Tatsächlich verliefen 95 Prozent der gemessenen Lenkbewegungen genau so, wie es das Modell der Forscher vorhergesagt hatte. Demnach verläuft unser Lenken eben nicht linear sondern gemäß des entdeckten Musters. Durch Tests mit 12-Jährigen konnten die Forscher zudem feststellen, dass dieses Verhalten natürlich und nicht etwa erst durch Fahrunterricht und -Praxis erlernt wird.

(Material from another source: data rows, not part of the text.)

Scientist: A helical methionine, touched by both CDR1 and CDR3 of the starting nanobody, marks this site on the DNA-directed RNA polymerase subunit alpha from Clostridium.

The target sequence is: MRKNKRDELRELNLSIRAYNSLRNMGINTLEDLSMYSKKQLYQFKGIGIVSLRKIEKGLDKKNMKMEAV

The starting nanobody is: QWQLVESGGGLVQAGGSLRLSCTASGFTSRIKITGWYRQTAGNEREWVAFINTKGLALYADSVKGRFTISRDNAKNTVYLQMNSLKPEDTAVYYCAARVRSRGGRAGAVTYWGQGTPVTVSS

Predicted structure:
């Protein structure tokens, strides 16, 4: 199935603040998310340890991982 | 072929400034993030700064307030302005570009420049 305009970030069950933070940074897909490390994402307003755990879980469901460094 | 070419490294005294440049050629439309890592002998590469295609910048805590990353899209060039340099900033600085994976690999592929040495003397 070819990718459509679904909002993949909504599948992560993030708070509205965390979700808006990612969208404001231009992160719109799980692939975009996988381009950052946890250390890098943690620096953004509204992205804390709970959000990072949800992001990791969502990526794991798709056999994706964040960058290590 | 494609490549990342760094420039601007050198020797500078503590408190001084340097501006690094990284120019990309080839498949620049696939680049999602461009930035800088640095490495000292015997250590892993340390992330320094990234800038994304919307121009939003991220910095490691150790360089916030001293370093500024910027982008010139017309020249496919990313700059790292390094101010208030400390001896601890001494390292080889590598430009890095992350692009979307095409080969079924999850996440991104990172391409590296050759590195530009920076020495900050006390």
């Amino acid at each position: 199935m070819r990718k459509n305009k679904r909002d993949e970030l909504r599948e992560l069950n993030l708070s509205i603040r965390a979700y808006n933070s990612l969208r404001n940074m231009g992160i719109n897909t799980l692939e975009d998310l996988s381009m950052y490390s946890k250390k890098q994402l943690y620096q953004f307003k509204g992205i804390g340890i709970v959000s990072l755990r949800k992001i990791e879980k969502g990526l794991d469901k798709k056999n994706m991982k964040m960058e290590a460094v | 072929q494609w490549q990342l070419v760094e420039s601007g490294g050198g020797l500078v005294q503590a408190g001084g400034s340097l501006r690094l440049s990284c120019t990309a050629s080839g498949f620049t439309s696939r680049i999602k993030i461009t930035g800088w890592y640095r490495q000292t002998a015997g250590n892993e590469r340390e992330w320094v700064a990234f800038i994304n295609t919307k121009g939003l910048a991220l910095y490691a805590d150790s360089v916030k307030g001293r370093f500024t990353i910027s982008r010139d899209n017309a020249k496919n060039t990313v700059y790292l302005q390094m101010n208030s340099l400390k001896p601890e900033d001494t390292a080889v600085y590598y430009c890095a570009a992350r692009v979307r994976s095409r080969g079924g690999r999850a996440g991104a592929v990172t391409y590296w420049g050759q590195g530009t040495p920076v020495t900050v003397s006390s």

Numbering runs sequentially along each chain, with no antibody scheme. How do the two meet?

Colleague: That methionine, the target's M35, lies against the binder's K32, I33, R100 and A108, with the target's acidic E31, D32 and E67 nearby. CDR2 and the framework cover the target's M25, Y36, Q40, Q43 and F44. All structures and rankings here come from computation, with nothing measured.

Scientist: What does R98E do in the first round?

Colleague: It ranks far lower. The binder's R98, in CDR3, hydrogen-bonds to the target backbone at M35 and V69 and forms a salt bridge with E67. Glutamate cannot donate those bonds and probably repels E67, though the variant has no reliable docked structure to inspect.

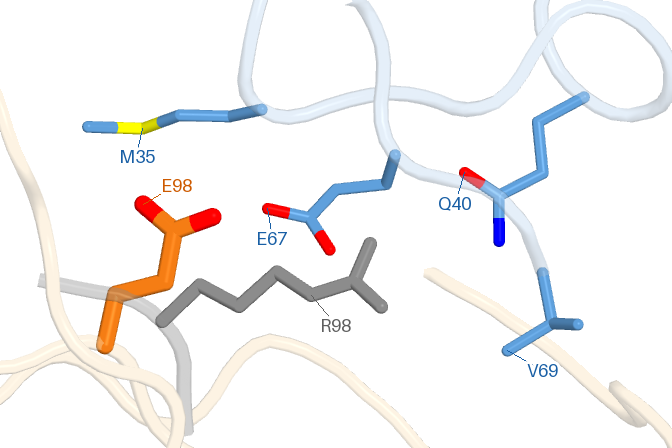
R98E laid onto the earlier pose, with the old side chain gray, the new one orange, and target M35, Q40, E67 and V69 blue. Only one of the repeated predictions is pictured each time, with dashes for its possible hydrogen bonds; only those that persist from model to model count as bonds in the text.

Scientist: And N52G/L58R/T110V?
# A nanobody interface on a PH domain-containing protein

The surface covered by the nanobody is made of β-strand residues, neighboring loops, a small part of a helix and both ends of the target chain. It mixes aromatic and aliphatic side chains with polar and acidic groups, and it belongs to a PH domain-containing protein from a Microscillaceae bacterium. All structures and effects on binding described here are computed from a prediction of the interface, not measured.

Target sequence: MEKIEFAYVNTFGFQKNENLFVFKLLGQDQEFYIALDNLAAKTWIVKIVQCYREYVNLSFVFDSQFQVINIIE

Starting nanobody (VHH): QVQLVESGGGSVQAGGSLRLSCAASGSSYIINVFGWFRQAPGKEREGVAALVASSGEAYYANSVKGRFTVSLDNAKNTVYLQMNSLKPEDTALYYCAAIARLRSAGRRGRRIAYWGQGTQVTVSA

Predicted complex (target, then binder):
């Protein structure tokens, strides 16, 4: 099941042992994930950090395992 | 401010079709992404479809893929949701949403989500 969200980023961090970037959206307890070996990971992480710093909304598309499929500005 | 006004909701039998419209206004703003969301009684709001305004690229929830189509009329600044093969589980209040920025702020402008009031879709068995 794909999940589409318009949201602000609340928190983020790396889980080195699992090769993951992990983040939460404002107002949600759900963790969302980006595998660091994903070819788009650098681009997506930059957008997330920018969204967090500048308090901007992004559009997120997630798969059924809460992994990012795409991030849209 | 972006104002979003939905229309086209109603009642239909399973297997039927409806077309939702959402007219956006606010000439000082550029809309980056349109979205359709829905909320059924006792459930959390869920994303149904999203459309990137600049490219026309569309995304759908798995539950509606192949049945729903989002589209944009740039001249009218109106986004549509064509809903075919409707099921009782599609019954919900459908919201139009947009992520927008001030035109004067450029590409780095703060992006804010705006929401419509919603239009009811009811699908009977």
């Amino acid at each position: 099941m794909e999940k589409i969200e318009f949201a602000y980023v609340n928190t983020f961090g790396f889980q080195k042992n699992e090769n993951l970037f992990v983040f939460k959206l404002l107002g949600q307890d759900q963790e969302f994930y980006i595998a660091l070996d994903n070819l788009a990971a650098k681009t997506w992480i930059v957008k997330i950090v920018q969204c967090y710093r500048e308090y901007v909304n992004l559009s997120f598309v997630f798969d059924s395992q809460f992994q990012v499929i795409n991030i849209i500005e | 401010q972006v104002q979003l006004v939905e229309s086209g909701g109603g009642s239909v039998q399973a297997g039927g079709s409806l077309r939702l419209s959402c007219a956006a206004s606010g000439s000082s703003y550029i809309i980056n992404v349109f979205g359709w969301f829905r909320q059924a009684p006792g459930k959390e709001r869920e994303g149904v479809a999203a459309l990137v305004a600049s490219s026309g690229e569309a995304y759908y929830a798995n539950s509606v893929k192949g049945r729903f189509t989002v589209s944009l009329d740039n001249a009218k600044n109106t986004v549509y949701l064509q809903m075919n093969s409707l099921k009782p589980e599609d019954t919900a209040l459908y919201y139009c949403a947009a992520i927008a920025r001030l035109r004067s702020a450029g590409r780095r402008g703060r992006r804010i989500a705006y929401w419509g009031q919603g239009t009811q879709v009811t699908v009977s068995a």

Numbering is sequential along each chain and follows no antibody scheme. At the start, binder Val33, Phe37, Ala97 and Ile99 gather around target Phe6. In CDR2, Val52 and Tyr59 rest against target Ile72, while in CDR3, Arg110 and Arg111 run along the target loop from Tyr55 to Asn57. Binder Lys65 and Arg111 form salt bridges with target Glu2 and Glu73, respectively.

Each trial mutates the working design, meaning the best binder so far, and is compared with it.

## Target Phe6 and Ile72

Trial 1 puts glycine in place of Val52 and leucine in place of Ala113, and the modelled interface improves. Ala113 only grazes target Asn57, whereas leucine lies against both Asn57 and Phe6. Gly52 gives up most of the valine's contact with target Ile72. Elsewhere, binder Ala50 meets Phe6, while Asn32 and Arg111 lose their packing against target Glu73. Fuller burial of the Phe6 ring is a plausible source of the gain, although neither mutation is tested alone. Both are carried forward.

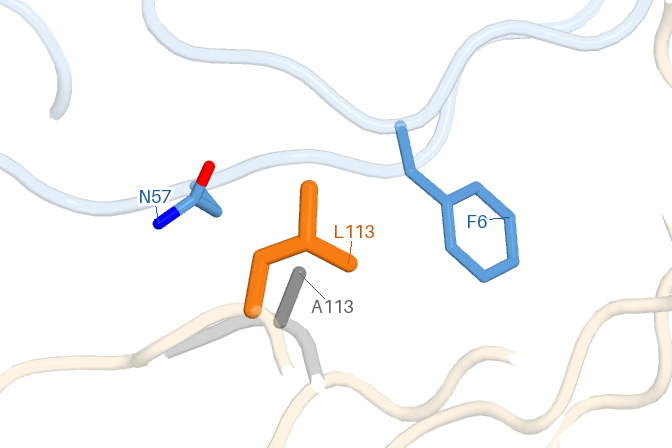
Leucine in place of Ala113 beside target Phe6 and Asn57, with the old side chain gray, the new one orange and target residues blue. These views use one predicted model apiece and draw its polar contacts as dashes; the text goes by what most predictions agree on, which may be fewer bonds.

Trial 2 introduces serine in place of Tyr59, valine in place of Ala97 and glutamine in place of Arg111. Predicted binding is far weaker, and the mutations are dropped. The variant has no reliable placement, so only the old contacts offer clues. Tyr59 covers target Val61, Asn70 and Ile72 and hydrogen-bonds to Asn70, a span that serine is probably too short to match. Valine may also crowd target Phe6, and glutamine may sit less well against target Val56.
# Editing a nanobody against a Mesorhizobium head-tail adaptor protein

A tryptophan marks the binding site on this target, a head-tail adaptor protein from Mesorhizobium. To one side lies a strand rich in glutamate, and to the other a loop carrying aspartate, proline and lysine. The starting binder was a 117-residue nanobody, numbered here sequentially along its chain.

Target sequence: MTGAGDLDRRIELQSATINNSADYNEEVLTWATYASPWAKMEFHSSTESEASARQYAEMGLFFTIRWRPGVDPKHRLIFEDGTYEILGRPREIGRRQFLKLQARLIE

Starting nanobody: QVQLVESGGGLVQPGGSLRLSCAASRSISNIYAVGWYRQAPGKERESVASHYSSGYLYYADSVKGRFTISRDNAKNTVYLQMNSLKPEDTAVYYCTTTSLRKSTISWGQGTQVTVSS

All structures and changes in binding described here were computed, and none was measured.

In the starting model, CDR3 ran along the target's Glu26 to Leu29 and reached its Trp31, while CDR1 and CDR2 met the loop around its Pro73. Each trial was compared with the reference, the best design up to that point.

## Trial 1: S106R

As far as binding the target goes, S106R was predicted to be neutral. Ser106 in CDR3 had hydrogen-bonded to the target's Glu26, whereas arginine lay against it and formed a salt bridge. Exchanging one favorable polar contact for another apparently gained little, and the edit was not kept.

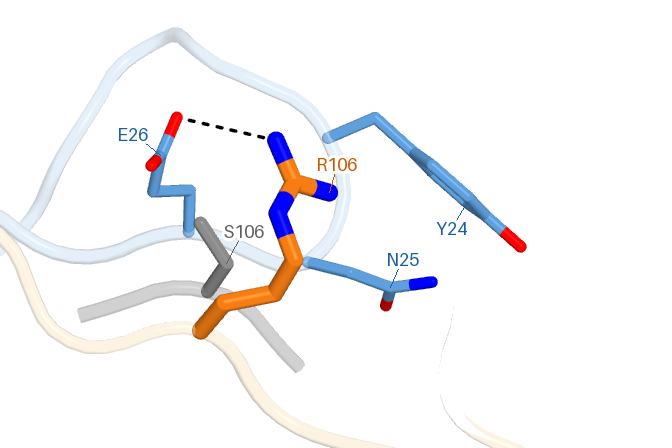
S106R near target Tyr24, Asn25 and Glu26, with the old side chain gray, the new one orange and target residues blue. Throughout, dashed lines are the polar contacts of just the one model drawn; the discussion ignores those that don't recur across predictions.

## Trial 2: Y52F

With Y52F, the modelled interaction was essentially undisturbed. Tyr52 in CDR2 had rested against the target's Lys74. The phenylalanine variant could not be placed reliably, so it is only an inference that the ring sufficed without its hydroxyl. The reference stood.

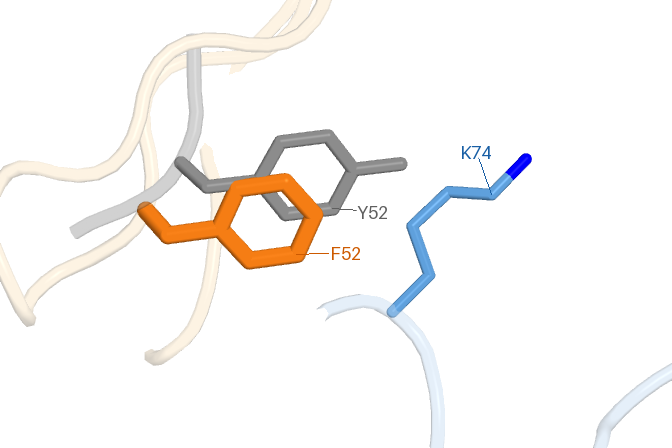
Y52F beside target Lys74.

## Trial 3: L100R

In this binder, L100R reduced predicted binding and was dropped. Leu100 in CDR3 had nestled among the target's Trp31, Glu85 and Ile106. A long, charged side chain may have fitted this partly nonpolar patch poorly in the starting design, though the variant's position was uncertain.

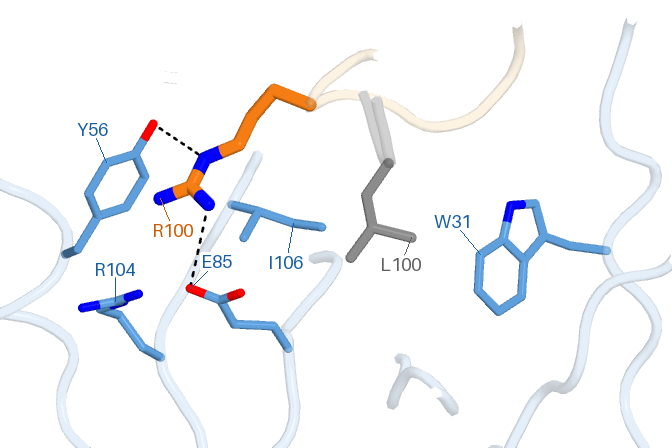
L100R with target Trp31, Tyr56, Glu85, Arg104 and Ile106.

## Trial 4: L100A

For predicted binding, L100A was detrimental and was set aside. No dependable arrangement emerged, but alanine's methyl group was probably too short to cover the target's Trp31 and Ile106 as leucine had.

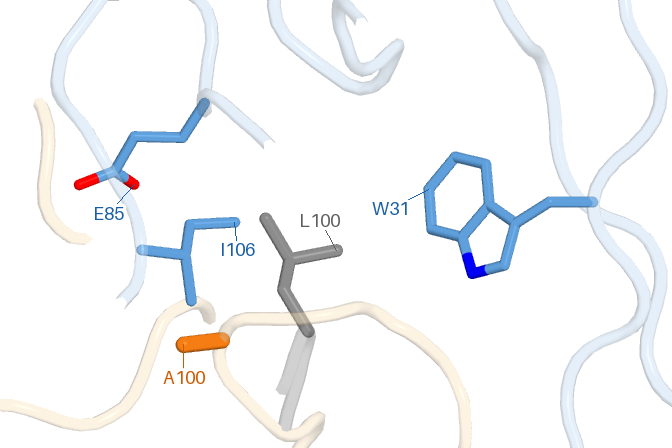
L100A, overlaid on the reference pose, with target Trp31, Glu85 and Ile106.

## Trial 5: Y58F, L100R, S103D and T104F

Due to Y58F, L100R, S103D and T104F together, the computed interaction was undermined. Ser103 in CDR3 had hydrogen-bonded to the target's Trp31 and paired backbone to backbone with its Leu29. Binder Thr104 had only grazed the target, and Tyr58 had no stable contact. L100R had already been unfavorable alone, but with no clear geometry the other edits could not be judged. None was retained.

"Unsere Erkenntnis und die Definition eines zu 95-prozentig zutreffenden mathematischen Modells, könnte die Art und Weise der menschlichen Steuerung von Maschinen, Fahrzeugen und Schiffen vollständig verändern. Ich hoffe, dass unsere Entdeckung für die Wissenschaftler und Forscher die Grundlage sein wird, in völlig neue Richtungen zu denken. Kontrollverhalten wurde bislang auf der theoretischen Grundlage der Kontrolltheorie und technischer Systeme untersucht. Wenn es nun stattdessen auf der Grundlage neurologischer Erkenntnisse erforscht wird, könnte dies völlig neue Perspektiven eröffnen."